▶ [Description of the task]: Using the records below, write out only the lines from the line containing "The binder's first" up to and including the line containing "## 4. M1N, K2N, T17I and V63F", exactly, with no pictures.
:: Record set
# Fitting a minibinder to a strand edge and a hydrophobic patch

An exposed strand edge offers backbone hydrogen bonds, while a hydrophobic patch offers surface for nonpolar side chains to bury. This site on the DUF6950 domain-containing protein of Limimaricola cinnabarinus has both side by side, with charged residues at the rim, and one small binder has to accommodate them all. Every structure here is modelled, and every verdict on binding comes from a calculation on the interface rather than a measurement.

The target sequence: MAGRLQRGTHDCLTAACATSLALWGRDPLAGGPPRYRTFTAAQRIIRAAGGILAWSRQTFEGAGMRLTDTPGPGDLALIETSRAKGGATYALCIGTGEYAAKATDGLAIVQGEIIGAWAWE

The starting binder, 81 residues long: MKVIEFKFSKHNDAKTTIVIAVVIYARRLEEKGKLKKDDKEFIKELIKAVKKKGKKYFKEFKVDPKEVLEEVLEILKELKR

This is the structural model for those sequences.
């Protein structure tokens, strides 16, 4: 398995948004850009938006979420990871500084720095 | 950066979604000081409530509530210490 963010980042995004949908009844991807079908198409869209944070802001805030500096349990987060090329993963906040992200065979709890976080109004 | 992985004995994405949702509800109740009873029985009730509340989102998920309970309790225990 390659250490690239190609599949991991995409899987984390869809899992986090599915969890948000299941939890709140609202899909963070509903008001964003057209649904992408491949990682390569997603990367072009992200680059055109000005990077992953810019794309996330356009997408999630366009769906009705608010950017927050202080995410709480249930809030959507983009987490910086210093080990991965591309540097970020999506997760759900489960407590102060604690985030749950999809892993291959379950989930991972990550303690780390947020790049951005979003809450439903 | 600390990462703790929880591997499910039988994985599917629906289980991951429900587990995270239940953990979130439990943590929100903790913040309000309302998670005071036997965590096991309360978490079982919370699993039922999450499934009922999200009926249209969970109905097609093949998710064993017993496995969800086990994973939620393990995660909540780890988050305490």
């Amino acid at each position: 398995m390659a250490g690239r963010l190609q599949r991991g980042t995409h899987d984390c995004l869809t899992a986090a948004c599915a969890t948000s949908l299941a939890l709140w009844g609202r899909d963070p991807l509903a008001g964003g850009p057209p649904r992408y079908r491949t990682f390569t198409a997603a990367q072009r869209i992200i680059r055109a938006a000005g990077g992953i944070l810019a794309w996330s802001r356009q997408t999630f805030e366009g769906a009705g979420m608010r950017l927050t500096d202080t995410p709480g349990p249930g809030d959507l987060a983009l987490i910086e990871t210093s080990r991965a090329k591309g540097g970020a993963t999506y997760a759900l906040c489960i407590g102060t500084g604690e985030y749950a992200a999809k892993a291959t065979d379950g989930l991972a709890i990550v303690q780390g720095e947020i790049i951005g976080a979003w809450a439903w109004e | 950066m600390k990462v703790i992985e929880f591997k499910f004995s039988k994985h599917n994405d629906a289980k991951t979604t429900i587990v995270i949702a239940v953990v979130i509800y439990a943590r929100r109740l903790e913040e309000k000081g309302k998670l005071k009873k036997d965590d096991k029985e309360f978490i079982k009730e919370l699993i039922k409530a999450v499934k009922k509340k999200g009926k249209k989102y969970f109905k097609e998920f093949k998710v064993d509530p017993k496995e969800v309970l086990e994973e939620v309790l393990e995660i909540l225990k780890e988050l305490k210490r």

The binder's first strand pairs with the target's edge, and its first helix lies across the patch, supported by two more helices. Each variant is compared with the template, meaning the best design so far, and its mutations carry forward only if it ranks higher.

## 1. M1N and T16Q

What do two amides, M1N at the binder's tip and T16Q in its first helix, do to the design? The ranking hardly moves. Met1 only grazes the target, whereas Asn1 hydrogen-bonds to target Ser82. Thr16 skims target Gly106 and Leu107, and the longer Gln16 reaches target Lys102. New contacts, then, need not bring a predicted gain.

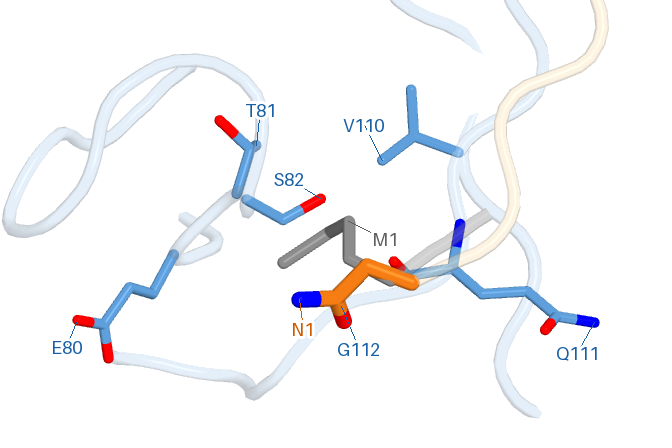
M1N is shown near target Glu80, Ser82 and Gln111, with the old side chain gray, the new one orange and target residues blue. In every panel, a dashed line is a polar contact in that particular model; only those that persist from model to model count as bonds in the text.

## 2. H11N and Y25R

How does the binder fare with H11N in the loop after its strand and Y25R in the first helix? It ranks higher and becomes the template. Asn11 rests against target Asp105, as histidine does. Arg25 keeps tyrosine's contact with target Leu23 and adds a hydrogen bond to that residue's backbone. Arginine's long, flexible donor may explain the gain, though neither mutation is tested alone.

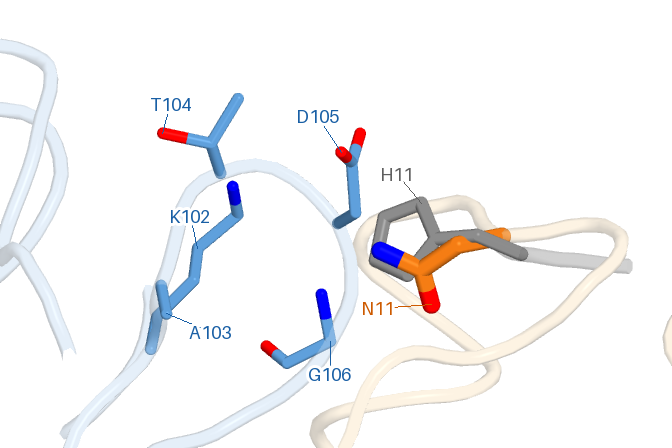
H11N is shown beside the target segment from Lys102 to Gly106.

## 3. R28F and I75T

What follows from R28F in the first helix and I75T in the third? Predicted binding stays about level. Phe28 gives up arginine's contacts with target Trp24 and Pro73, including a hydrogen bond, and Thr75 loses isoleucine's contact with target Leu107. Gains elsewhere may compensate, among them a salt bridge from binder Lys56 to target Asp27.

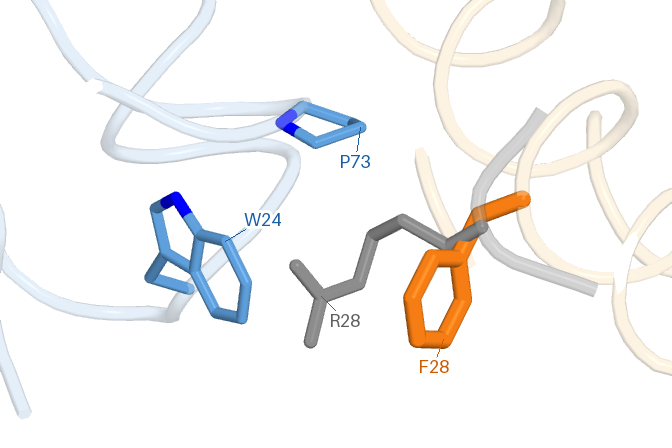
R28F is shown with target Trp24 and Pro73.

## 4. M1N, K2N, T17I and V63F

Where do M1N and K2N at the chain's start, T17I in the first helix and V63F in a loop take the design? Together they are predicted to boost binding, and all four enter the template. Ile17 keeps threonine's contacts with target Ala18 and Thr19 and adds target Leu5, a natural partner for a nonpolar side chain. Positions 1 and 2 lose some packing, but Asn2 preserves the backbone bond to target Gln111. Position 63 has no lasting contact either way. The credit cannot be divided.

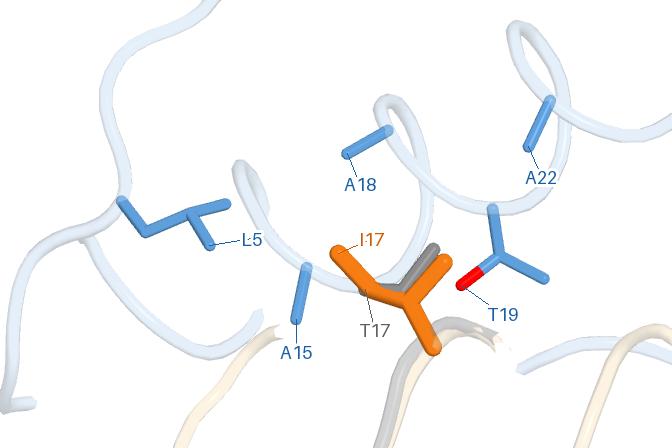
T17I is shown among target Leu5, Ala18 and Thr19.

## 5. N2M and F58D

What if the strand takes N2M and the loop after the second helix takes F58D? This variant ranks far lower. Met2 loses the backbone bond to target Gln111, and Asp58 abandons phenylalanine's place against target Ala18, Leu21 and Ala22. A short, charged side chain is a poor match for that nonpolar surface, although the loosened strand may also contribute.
::::
▶ [Completed exercise]:
The binder's first strand pairs with the target's edge, and its first helix lies across the patch, supported by two more helices. Each variant is compared with the template, meaning the best design so far, and its mutations carry forward only if it ranks higher.

## 1. M1N and T16Q

What do two amides, M1N at the binder's tip and T16Q in its first helix, do to the design? The ranking hardly moves. Met1 only grazes the target, whereas Asn1 hydrogen-bonds to target Ser82. Thr16 skims target Gly106 and Leu107, and the longer Gln16 reaches target Lys102. New contacts, then, need not bring a predicted gain.

M1N is shown near target Glu80, Ser82 and Gln111, with the old side chain gray, the new one orange and target residues blue. In every panel, a dashed line is a polar contact in that particular model; only those that persist from model to model count as bonds in the text.

## 2. H11N and Y25R

How does the binder fare with H11N in the loop after its strand and Y25R in the first helix? It ranks higher and becomes the template. Asn11 rests against target Asp105, as histidine does. Arg25 keeps tyrosine's contact with target Leu23 and adds a hydrogen bond to that residue's backbone. Arginine's long, flexible donor may explain the gain, though neither mutation is tested alone.

H11N is shown beside the target segment from Lys102 to Gly106.

## 3. R28F and I75T

What follows from R28F in the first helix and I75T in the third? Predicted binding stays about level. Phe28 gives up arginine's contacts with target Trp24 and Pro73, including a hydrogen bond, and Thr75 loses isoleucine's contact with target Leu107. Gains elsewhere may compensate, among them a salt bridge from binder Lys56 to target Asp27.

R28F is shown with target Trp24 and Pro73.

## 4. M1N, K2N, T17I and V63F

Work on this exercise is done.